Il ressort de l’examen approfondi auquel s’est livré le SDA que :

12. Il ressort de la demande ainsi que de la décision 2014.347 que doivent être considérés comme résidents la SA A et la société espagnole, respectivement de la Belgique et de l’Espagne, au sens de l’article 4 de la CPDI

13. L’article 13, § 5 de la CPDI stipule que « sans préjudice des dispositions du paragraphe 2, les gains provenant de l'aliénation d'actions, parts ou autres droits faisant partie d'une participation substantielle dans une société qui est un résident d'un État contractant, sont imposables dans cet État. On considère qu'il existe une participation substantielle lorsque le cédant, seul ou avec des personnes associées ou apparentées, a détenu directement ou indirectement, à un moment quelconque au cours des cinq années précédant la cession, des actions, parts ou autres droits dont l'ensemble ouvre droit à au moins 25 pour cent des bénéfices de la société ou représente au moins 25 pour cent du capital de cette société ».

14. L’article 23, § 2, a) de la CPDI précise que « en ce qui concerne la Belgique, la double imposition est évitée de la manière suivante :

a) Lorsqu'un résident de la Belgique reçoit des revenus ou possède des éléments de fortune qui sont imposables en Espagne conformément aux dispositions de la Convention, à l'exception de celles des articles 10, paragraphe 2, 11, paragraphes 2 et 7, et 12, paragraphes 2 et 6,la Belgique exempte de l'impôt ces revenus ou ces éléments de fortune, mais elle peut, pour calculer le montant de ses impôts sur le reste du revenu ou de la fortune de ce résident, appliquer le même taux que si les revenus ou les éléments de fortune en question n'avaient pas été exemptés ».

15. En l’espèce, la SA A détient actuellement 100% du capital de la société espagnole, ce qui constitue une participation substantielle au sens de l’article 13, § 5 de la CPDI.

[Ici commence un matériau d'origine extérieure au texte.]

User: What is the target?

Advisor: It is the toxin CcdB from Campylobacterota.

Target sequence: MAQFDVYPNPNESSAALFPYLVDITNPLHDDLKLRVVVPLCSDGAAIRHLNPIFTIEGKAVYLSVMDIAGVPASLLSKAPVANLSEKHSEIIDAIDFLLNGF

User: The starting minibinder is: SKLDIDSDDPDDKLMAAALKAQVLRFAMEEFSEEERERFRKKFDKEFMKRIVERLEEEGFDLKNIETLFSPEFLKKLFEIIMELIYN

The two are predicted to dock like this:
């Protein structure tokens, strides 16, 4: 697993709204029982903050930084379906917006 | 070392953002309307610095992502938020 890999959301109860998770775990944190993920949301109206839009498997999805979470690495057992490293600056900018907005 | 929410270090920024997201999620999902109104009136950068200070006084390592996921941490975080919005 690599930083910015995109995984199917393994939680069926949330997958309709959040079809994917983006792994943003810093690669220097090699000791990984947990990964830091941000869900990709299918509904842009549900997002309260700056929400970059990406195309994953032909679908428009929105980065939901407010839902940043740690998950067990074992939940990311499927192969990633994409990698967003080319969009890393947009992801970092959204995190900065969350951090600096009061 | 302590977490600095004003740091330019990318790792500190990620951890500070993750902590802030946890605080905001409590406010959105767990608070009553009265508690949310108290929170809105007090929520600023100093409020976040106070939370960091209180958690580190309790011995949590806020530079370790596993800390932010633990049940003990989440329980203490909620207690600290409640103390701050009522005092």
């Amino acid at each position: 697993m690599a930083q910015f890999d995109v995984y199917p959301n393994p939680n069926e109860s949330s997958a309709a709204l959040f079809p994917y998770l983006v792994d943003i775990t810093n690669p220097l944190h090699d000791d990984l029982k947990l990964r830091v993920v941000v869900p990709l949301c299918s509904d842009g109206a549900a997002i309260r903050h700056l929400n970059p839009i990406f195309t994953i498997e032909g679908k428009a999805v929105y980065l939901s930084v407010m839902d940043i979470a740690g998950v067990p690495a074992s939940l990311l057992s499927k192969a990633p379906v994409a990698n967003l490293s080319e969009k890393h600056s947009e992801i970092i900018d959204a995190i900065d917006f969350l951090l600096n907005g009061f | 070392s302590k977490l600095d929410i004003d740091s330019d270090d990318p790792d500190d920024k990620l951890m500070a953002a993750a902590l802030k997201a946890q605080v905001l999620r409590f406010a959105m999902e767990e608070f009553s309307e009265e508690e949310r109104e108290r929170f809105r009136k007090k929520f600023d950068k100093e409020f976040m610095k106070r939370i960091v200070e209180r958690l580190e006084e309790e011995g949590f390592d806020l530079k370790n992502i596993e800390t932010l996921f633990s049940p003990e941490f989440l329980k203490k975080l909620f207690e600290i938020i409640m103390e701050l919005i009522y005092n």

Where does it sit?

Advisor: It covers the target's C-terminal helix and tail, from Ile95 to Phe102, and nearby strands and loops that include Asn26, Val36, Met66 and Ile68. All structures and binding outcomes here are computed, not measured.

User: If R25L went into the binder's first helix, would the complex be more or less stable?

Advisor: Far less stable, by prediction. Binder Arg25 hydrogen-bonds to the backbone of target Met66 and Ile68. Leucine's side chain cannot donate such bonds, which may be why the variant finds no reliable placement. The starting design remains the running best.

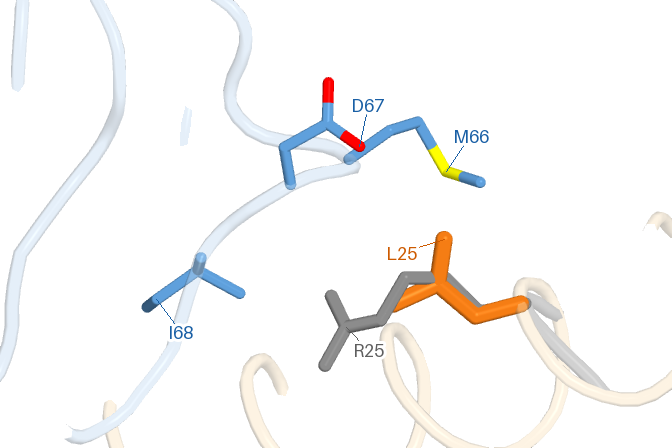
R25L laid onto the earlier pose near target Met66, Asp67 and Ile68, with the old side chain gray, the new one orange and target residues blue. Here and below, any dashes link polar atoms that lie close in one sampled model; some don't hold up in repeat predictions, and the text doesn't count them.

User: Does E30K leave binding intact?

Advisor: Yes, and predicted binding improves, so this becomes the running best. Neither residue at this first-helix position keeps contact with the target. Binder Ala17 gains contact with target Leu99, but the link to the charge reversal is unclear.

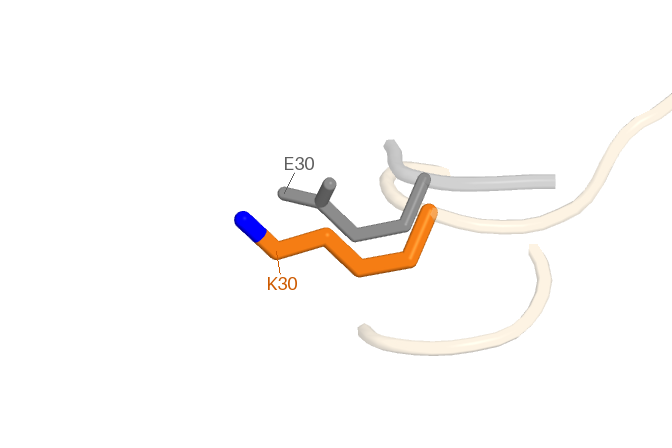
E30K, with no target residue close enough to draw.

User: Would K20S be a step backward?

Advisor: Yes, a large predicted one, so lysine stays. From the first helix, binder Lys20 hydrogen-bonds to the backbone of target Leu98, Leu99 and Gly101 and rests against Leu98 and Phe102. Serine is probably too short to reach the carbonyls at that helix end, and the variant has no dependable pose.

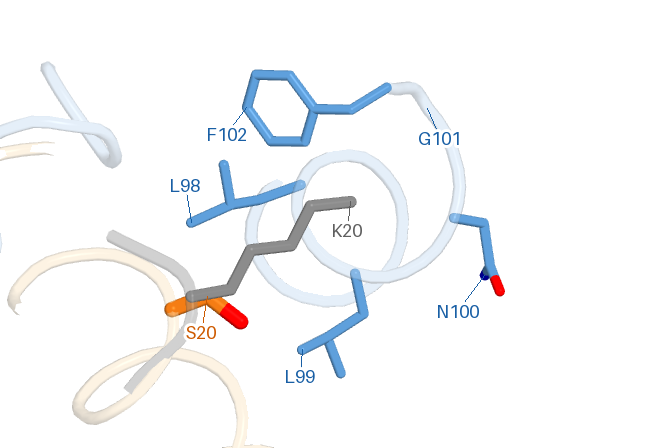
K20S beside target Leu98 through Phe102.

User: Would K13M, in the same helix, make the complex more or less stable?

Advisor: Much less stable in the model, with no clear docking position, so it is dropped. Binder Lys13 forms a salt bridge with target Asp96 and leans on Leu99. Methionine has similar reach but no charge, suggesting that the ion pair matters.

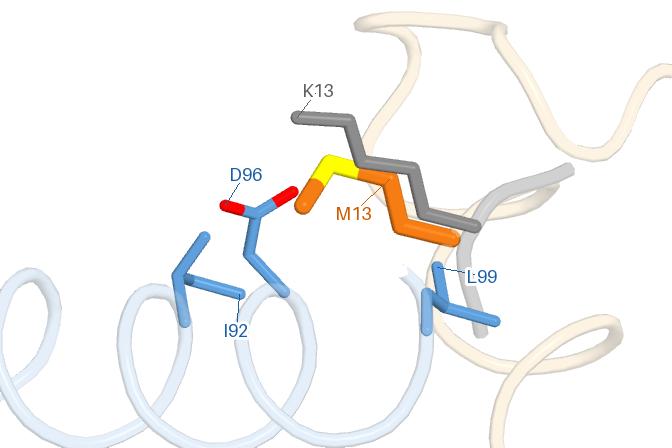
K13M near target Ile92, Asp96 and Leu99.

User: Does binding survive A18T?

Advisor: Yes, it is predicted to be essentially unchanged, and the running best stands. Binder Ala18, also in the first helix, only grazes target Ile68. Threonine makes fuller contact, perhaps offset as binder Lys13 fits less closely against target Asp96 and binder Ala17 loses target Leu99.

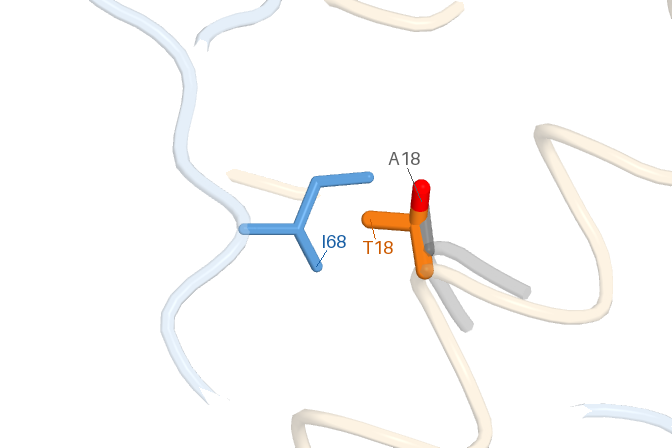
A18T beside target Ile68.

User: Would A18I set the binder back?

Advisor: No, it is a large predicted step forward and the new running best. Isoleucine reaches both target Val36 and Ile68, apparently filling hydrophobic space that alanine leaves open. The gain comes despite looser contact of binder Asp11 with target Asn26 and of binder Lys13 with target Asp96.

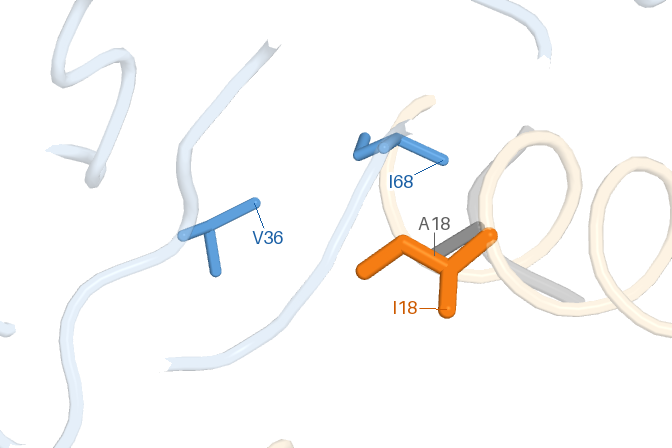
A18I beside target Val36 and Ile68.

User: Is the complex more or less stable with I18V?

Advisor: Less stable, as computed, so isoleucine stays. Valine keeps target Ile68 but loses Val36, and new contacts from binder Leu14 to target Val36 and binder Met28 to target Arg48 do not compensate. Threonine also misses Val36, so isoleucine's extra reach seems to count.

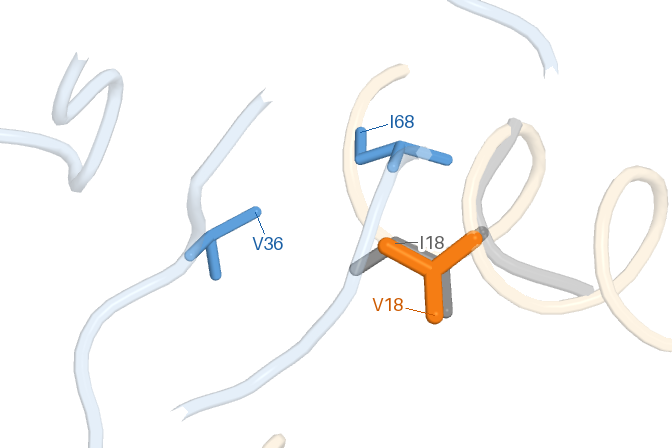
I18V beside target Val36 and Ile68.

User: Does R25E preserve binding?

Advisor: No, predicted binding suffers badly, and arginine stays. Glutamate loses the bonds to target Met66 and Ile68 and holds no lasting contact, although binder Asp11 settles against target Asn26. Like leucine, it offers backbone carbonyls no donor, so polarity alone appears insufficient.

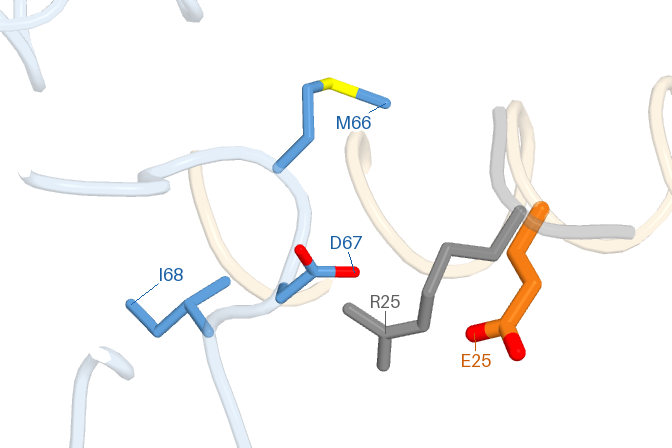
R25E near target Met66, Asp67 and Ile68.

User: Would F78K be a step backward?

16. Dans l’hypothèse où, au moment de la cession des actions de la société espagnole, la SA A en détient toujours une participation substantielle, l’éventuelle plus-value réalisée par la SA A sera imposable en Espagne conformément à l’article 13, § 5 in juncto 23, § 2, a) de la CPDI.

 

Eu égard au prescrit des articles 20 à 23 de la Loi du 24 décembre 2002 précitée et eu égard aux considérations reprises ci-dessus, le Collège du SDA, en sa séance du 8 novembre 2016, décide que :

17. Dans l’hypothèse où, au moment de la cession des actions de la société holding espagnole, la SA A détient des actions considérées comme faisant partie d’une participation substantielle dans la société espagnole, l’éventuelle plus-value réalisée par la SA A sur ces actions sera exemptée en Belgique conformément à l’article 13, § 5 in juncto 23, § 2 a) de la CPDI.